32 Candles

When he came back with an armful of toiletries and a precariously balanced box of Tampax Pearls on top of it all, my suspicions were confirmed. At the bottom of all of this, Mike needed a mama. Someone to tell him what to do and how to do it, not because she had romantic feelings for him, but because she felt responsible for him.

And though I had never had a child, I knew exactly how that felt. I decided then and there that I would be responsible for Mike from now on. Not just because I owed him atonement, but also because I was thankful to Nicky for doing the same thing for me, and this felt like a good way to pay it forward. I went back to the closet and dug out my air mattress.

. . .

Mike was surprised when I set up the air mattress outside his door. “Why are you sleeping here?” he asked.

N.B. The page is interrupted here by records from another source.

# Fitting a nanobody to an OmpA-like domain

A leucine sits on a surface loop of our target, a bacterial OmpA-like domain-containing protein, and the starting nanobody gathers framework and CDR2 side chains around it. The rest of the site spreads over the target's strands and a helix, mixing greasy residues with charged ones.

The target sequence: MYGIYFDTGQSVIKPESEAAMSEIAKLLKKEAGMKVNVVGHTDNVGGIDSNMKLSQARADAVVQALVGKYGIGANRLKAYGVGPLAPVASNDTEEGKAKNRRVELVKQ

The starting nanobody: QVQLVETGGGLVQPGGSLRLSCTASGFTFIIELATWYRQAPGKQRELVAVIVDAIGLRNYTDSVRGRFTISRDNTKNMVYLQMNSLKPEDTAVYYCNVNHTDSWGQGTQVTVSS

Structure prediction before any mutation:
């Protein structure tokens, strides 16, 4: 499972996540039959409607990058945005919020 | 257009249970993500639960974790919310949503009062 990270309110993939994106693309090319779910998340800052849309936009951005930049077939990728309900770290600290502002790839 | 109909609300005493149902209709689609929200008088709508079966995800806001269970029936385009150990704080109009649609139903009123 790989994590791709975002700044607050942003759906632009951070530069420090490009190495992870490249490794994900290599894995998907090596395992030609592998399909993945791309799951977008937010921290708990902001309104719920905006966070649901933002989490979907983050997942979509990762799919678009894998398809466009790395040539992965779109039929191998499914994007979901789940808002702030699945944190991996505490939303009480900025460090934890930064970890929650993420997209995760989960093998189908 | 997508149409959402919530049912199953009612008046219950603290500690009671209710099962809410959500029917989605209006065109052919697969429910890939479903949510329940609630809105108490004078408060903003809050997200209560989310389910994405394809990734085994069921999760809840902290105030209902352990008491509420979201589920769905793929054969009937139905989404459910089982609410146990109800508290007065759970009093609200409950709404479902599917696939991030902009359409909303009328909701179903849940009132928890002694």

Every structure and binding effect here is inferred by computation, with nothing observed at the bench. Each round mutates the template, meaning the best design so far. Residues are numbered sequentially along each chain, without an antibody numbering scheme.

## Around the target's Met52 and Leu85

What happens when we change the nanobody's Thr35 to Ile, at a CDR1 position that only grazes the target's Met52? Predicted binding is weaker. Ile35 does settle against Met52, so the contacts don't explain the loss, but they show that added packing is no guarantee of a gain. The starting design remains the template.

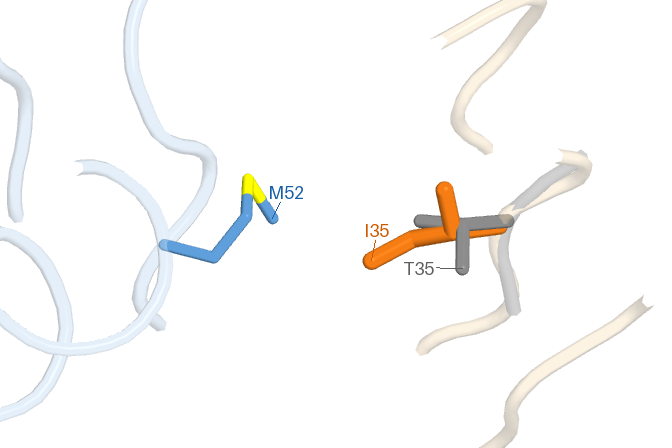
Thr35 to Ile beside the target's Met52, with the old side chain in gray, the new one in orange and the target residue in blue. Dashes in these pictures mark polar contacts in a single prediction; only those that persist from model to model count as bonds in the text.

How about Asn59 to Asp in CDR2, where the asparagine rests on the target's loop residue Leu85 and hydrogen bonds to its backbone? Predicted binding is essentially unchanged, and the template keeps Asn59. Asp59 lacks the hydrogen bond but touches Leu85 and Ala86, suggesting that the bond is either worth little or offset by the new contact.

“Because you’re a low-down addict,” I answered. “And I don’t trust you not to sneak out of here and try to get your gamble on.”

“You don’t have to do that,” he said. “I won’t go anywhere.”

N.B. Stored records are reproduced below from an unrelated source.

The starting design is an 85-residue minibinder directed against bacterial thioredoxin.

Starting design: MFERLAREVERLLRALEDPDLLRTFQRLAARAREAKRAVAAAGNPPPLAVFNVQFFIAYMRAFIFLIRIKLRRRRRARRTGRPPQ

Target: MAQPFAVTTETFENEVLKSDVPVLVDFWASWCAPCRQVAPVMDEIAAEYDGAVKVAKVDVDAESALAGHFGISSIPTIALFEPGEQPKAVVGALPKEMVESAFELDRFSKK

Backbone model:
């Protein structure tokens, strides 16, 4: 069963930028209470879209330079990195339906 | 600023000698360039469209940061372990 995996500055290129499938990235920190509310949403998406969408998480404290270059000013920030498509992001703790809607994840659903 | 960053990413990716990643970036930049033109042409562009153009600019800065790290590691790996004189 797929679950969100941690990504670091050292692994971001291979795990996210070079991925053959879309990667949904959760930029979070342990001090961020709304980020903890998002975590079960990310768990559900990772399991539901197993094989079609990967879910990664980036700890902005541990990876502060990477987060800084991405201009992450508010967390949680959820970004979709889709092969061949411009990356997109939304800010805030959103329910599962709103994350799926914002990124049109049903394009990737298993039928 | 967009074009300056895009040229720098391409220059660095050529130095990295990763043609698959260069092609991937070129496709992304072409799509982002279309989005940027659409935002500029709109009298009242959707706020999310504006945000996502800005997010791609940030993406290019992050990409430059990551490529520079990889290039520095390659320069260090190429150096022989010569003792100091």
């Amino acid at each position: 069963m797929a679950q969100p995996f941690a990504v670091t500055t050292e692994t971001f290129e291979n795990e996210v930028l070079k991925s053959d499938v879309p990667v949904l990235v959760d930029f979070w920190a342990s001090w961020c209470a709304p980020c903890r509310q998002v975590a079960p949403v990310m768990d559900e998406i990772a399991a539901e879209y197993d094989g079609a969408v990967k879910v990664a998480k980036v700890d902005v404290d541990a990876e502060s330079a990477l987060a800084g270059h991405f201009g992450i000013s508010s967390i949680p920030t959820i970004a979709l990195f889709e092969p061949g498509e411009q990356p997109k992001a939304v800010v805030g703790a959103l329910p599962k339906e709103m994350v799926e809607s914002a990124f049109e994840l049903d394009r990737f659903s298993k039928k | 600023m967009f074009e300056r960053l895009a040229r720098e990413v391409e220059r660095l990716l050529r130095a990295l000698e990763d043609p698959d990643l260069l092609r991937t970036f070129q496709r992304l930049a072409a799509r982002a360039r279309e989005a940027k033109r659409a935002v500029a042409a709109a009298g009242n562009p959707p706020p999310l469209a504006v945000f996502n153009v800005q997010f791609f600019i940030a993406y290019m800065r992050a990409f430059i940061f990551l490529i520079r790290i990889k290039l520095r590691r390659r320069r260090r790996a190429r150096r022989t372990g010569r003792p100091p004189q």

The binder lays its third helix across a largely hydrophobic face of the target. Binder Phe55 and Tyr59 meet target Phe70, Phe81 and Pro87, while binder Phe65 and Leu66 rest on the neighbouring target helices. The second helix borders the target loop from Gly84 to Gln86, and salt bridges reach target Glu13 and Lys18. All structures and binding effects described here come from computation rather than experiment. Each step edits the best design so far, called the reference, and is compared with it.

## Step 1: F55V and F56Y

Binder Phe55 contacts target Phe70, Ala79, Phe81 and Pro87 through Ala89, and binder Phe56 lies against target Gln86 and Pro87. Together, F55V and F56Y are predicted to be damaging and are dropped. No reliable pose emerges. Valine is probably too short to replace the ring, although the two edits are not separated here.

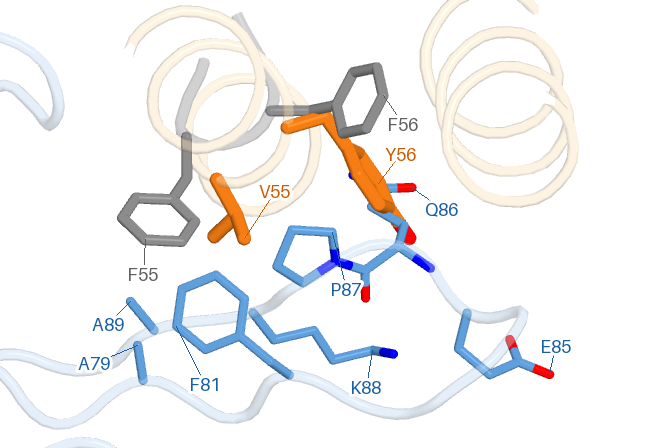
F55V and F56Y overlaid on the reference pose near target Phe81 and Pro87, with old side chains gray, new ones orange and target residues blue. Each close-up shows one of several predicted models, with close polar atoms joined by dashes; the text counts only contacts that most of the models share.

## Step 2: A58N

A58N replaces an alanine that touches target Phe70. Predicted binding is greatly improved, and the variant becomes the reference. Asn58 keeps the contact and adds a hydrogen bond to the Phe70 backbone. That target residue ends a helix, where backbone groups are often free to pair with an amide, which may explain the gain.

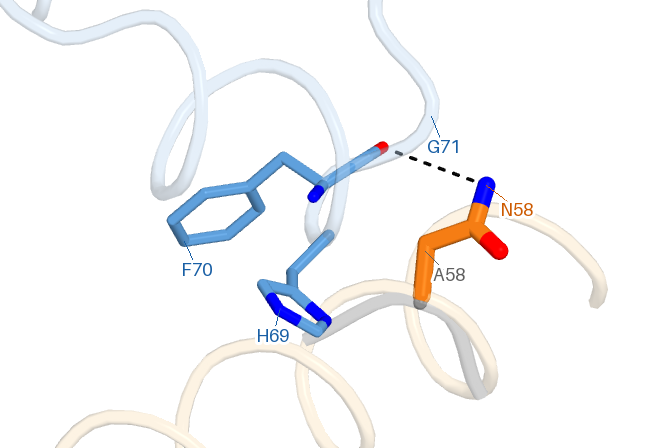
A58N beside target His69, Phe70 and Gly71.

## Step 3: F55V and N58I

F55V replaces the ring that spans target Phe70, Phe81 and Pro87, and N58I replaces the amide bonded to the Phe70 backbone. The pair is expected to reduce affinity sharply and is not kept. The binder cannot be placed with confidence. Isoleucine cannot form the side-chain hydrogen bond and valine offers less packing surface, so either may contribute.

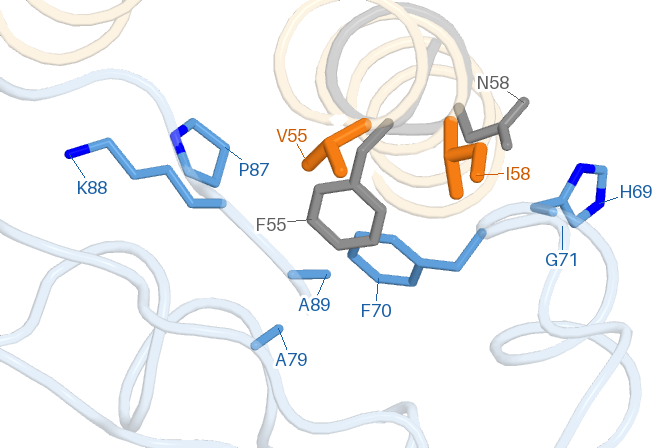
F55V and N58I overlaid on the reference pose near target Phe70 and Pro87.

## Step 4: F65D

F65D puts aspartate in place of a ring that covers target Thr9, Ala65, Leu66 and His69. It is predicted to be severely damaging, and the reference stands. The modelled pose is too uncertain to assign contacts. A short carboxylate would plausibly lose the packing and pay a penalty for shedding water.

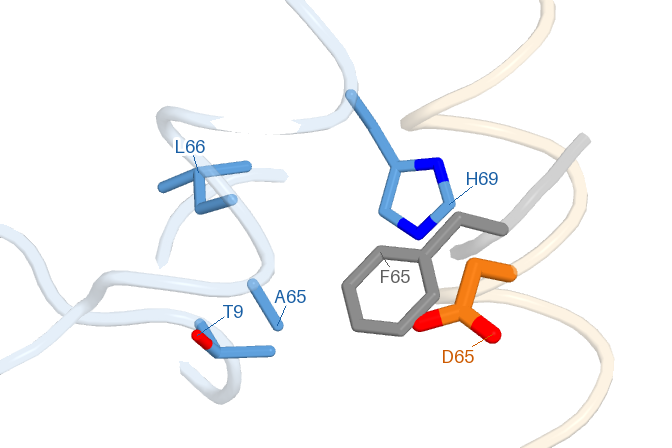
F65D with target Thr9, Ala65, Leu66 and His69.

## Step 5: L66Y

He tried to hold my gaze as he said this, but his eyes dropped after only a few seconds.

I pointed to his room. “Go to bed.”

. . .

Before I lay down, however, I surveyed the entire house and was pleased to see that he hadn’t gotten rid of the gym equipment in his personal fitness room. I could just hear his addict mind reasoning that he’d be using it again, just as soon as he started winning. He had probably been promising himself for years now that he’d lose the extra weight.

The next morning, I woke him up at eight in the morning and made him run on the treadmill at seven miles an hour. I stopped him after forty-five minutes.

“I can do more,” he said, panting.

I gave him what I hoped was an appropriately stern look and said, “Forty-five minutes of exercise a day. That’s it. Your life from now on is about moderation. Now go stretch out and take a shower.”

Mike’s eyes went to the readout on the treadmill’s monitor. He looked like he wanted to up the speed and ignore me, but in the end he did what I said.

. . .

Mike’s refrigerator was also empty, so I went out to get groceries.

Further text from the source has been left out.